Treatment behind bars was most common among state prisoners — 34 percent of those reporting symptoms, compared with 24 percent of the troubled federal prisoners and 17 percent of jail inmates with problems. The most common treatment was a prescribed medication, for 27 percent of state, 19 percent of federal and 15 percent of jail inmates with problems.

Female inmates had higher rates of symptoms in all three types of facilities: 73 percent of women and 55 percent of men in state prisons; 61 percent of women and 44 percent of men in federal facilities; 75 percent of women and 63 percent of men in jails.

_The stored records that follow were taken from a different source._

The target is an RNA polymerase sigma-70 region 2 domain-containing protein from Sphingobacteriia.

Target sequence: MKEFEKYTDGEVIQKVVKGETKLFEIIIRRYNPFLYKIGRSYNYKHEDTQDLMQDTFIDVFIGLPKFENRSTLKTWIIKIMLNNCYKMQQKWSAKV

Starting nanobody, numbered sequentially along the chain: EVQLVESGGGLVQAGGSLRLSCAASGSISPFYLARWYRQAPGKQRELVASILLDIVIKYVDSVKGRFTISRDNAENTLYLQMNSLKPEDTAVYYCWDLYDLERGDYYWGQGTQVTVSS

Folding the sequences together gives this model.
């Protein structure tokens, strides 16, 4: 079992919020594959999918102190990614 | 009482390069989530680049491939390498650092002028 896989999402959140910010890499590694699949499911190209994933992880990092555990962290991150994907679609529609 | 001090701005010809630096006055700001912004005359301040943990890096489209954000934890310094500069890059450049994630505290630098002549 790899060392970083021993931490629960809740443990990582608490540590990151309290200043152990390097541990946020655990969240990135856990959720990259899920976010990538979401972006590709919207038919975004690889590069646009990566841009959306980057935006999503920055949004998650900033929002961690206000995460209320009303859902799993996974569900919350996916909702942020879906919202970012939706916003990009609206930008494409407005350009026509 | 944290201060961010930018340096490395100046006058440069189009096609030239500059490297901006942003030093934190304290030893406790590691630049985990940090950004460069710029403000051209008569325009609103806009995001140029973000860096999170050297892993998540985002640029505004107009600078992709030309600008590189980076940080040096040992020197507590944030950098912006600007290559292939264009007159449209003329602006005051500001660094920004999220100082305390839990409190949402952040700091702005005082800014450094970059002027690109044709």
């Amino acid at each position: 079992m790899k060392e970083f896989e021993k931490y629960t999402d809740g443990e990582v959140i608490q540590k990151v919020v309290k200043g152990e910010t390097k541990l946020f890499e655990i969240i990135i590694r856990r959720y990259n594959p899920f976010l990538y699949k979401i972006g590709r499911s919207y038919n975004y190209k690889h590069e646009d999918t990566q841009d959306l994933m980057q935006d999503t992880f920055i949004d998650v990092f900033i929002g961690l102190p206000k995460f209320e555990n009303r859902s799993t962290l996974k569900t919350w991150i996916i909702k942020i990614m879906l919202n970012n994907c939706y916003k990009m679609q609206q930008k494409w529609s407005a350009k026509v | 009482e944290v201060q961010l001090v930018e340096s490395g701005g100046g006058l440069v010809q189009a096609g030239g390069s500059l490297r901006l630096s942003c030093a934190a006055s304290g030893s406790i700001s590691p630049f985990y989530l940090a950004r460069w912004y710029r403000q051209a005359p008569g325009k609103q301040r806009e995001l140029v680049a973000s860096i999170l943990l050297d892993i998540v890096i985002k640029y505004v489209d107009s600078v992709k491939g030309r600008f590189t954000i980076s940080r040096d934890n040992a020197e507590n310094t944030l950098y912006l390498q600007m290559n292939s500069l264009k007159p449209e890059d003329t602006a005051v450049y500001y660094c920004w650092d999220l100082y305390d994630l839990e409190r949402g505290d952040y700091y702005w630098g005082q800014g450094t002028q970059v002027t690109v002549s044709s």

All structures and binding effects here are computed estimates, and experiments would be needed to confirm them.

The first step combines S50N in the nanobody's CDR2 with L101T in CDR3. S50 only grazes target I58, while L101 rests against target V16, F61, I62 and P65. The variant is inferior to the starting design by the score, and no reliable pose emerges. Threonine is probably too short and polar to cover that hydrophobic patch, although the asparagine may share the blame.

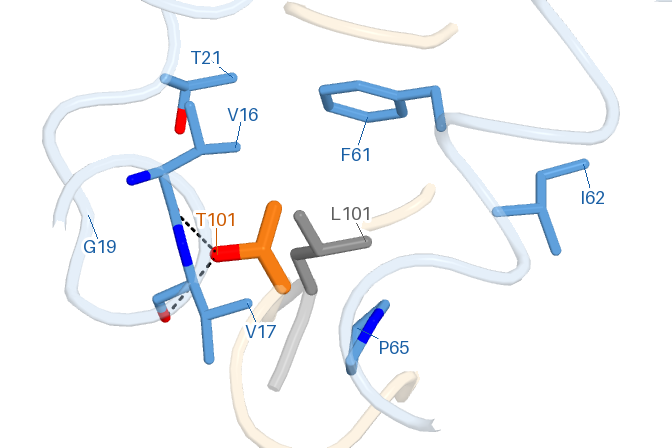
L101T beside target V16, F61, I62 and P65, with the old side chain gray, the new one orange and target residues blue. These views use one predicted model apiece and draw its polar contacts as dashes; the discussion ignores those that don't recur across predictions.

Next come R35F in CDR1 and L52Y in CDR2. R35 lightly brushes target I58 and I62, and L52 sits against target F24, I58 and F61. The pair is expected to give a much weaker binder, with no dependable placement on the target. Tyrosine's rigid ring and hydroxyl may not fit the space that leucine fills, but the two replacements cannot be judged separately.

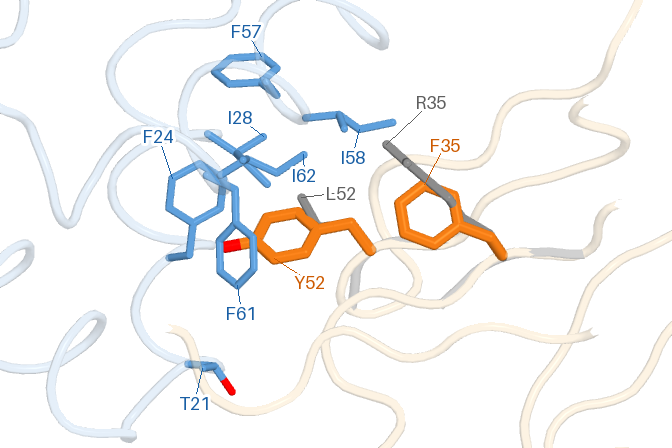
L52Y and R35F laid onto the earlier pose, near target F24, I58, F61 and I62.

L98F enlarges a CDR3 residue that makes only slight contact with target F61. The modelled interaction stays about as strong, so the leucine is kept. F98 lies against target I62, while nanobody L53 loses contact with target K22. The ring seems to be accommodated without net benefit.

Beard said that mental health problems among Pennsylvania inmates had leveled off in the last year or so after rising for five of six years. Now 18 percent of Pennsylvania inmates have a mental problem requiring some treatment, including just under 4 percent with serious mental illness including schizophrenics and psychotics.

"Every inmate in Pennsylvania gets a psychological profile," Beard said. "Our numbers are based on clinicians seeing everybody."

Earlier studies showed lower rates
Fred Osher, health service policy director in the criminal justice program of the Council of State Governments, noted that previous studies that focused on those diagnosed as mentally ill found fewer troubled inmates — closer to 20 percent.

The statistics bureau conducted interviews with samples of state, federal and jail inmates based on diagnostic questions in the Diagnostic and Statistical Manual of Mental Disorders, fourth edition, which is used by mental health professionals.

Inmates were asked if they had a history of mental health treatment or had symptoms of major depression, mania or psychotic orders in the previous year. State and federal prisoners were interviewed in 2004; jail inmates in 2002.

"This method shows what the high end of the problems might be," Osher said. The federal study did not look at clusters of symptoms over time or evidence of disability, important factors in deciding who requires treatment, Osher said.

So the difference between those with symptoms and those getting treatment may not be evidence of "how underserved people are in prisons, but a reflection of an increase in good screening in recent years to see that those who need treatment get it," Osher said.

Beard said Pennsylvania's prison system runs a mental health system with special needs units to separate those with low level mental illness from inmates who might harm them; licensed inpatient units for treatment of more seriously ill inmates; and a forensic hospital for treatment of the most chronic and seriously mentally ill prisoners.

"I feel comfortable we are dealing with the mentally ill coming into our system," Beard said.